There is no way to predict when this will occur. But it will.
This other-than-pain moment might feel like stillness. Like quiet. Or a momentary release from yourself as you engage with someone or something. Or simply, it might feel like an absence of pain.
Over time, these other-than-pain experiences will grow as your capacity to engage with life re-emerges. This is not about “getting over” or “moving on” or becoming “stronger” because of your loss. These are cliches that cannot do justice to what you are going through. As this space opens within you, it’s important to remember that you are not abandoning the memory of your loved one by finding ways to take part in life again.
“I’m not the same person but that’s OK, isn’t it?”
“And you come through. It’s like having a broken leg that never heals perfectly—that still hurts when the weather gets cold, but you learn to dance with the limp.” ~ Anne Lamott
When we lose someone who was central to our life, we are different without this person. A part of us is lost too. In a sense, there is the loss of the other, the loss of the relationship (our life in connection with that person), and a loss of the part of ourselves that came into being because of this person.
At some level the process of grief is the reworking of who we are without the deceased.
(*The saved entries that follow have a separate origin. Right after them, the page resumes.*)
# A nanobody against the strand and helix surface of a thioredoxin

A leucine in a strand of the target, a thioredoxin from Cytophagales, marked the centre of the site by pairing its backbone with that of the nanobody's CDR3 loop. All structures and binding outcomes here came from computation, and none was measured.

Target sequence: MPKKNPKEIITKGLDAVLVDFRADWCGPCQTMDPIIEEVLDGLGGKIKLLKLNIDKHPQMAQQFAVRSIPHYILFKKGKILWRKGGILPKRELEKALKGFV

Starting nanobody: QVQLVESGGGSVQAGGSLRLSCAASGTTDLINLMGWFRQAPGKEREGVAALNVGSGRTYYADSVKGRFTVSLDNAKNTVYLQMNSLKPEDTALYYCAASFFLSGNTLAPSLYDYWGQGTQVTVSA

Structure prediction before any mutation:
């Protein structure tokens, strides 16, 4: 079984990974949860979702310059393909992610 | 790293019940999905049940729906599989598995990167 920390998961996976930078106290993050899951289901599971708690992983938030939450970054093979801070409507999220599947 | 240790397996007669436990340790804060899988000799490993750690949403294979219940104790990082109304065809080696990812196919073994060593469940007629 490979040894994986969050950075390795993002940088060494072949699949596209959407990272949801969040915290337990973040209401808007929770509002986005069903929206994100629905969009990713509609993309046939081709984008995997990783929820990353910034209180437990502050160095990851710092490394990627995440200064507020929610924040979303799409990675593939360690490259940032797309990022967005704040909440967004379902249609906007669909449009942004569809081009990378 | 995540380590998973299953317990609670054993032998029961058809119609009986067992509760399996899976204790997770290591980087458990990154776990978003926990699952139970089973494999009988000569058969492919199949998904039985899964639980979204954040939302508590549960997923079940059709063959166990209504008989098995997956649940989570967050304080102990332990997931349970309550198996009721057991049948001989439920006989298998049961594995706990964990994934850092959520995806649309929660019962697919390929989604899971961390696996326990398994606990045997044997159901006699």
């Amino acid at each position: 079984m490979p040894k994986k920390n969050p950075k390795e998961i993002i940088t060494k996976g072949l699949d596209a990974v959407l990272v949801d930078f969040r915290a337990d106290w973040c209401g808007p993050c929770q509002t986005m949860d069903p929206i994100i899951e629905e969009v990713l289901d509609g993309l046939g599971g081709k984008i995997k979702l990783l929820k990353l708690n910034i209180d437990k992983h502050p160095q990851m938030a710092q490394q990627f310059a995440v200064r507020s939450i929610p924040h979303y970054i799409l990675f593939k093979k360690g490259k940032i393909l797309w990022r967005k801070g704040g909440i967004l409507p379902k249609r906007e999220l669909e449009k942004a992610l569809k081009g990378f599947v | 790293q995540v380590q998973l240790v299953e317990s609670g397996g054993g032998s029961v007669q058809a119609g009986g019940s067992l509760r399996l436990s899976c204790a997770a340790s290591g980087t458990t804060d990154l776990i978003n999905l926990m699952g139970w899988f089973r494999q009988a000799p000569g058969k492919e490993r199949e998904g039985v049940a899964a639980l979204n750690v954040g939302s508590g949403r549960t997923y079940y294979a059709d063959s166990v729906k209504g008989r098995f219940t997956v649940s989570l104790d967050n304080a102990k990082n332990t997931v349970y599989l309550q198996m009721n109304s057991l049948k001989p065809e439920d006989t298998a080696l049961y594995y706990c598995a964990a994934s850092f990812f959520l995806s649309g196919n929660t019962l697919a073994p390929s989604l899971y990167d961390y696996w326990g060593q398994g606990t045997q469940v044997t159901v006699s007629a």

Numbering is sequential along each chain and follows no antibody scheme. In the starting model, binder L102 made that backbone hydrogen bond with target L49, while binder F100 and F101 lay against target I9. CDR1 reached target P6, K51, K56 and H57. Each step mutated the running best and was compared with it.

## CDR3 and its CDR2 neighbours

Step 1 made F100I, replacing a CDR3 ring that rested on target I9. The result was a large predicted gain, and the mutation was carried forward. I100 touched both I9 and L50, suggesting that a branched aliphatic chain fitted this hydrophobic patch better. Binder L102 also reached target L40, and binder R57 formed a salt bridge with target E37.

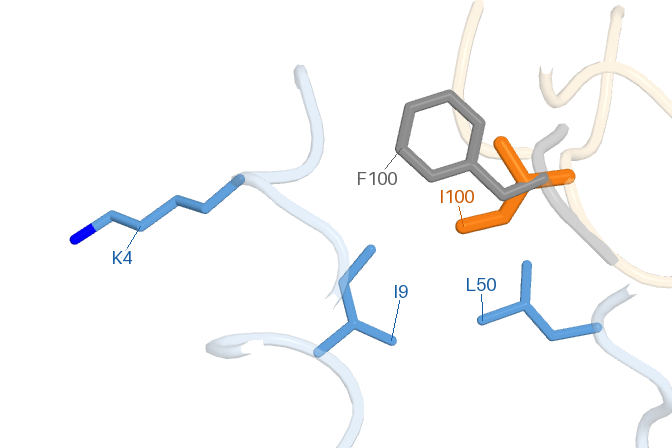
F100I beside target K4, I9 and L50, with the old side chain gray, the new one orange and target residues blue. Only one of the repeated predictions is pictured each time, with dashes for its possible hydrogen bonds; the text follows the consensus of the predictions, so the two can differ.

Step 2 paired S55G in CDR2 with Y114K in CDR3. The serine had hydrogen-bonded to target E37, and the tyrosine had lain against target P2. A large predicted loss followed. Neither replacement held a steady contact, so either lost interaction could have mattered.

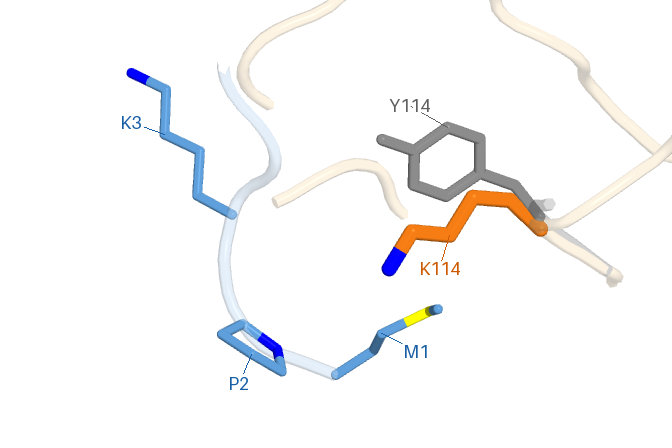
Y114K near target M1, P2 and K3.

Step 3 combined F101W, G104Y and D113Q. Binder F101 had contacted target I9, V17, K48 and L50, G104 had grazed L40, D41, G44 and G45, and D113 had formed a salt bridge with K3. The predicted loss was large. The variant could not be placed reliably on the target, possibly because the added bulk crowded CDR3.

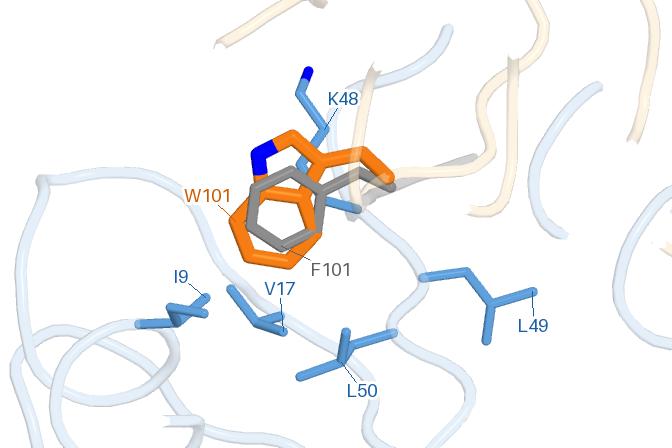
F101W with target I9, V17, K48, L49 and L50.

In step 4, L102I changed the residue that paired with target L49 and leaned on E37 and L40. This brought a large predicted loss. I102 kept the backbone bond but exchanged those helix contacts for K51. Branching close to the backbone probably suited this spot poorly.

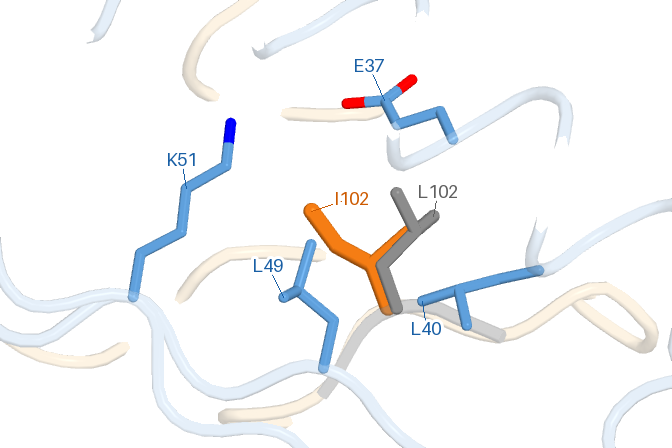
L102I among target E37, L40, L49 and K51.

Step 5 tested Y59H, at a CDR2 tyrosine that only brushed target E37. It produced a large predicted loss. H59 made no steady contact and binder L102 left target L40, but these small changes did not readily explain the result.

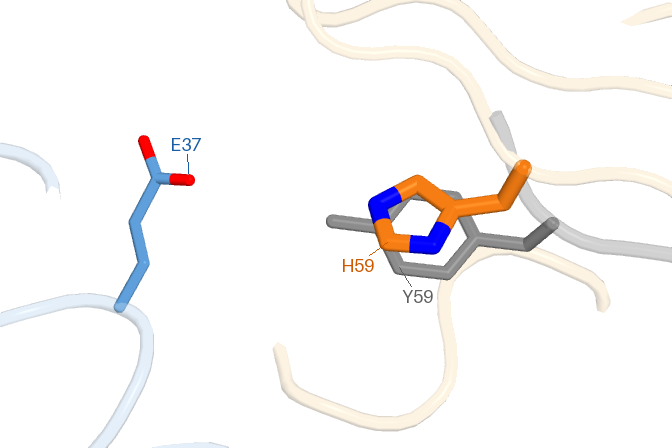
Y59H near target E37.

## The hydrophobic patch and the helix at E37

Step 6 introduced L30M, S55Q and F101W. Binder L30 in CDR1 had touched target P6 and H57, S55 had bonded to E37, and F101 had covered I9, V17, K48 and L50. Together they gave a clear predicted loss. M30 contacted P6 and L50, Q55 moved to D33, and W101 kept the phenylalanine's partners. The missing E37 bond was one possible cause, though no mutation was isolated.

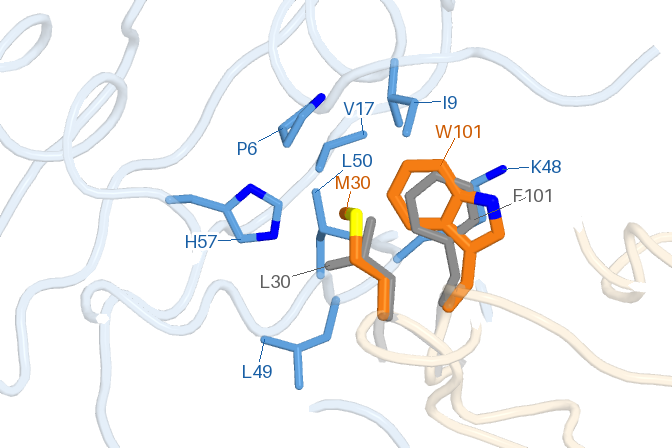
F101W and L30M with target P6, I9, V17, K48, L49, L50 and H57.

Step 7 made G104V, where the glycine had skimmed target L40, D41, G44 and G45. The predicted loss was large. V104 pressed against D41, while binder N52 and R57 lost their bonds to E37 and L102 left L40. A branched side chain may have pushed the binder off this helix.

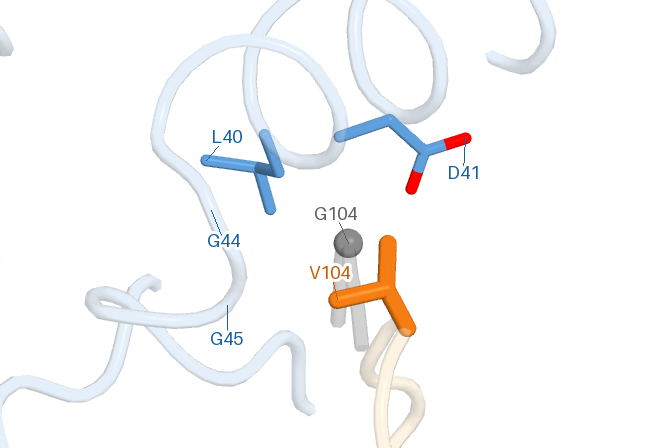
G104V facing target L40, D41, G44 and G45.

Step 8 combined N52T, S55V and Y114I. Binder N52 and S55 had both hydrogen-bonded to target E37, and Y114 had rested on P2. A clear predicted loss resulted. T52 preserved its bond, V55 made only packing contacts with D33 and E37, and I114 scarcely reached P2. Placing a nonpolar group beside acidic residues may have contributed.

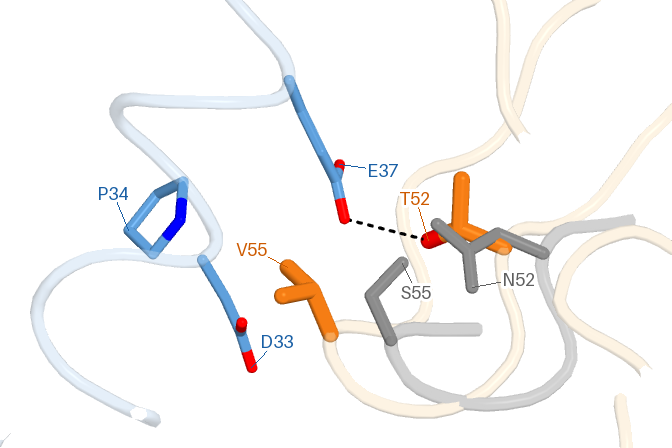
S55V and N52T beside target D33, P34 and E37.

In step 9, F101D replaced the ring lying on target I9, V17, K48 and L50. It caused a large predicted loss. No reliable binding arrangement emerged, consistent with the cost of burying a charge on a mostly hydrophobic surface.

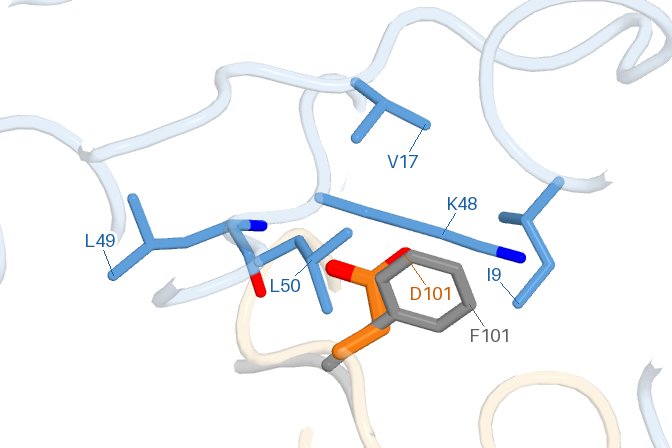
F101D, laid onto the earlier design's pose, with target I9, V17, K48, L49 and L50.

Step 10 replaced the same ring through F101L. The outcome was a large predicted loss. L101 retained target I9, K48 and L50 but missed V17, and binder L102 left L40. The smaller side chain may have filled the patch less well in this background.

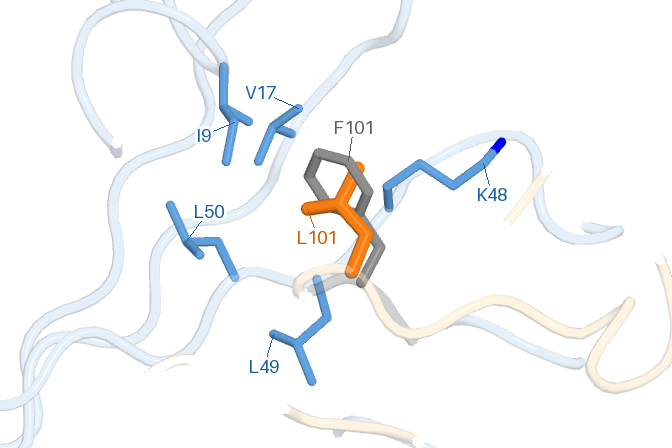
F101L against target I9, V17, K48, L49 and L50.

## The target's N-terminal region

“Who am I without _____?” isn’t answered by the workings of logical thought.
The answer slowly emerges from deep within us. Arriving at this place may come in fits and starts, bits and pieces. There is nothing linear about the journey into this renewal of the self after a loved one dies.
This reshaping of your sense of self that occurs through grief is deeply personal. As time passes, you may feel it’s important to be active in this process, becoming a seeker in the discovery of who you are (or who you’ll become) after your loss. Or you may observe that the answer to this question seems to find you.
This is the journey back to a life where meaning is possible. A life (and a sense of self) that will always have space for the memories, presence and legacy of the person you lost. Depending on where you are in your journey now, this might feel like an impossibility, just words that have no place to land within you.
If you cannot fathom a life that can include more than deep sorrow at this moment, this doesn’t mean that your pain will always consume and overwhelm you. Remember, others have stood where you are. They also loved deeply and completely and had their lives shaken to the core after losing loved ones.
And they have discovered a life where their sadness can coexist with joy; where a longing to change the past can coexist with a future that brings fulfillment; where a sense of an unjust world can coexist with a world that also brings gifts.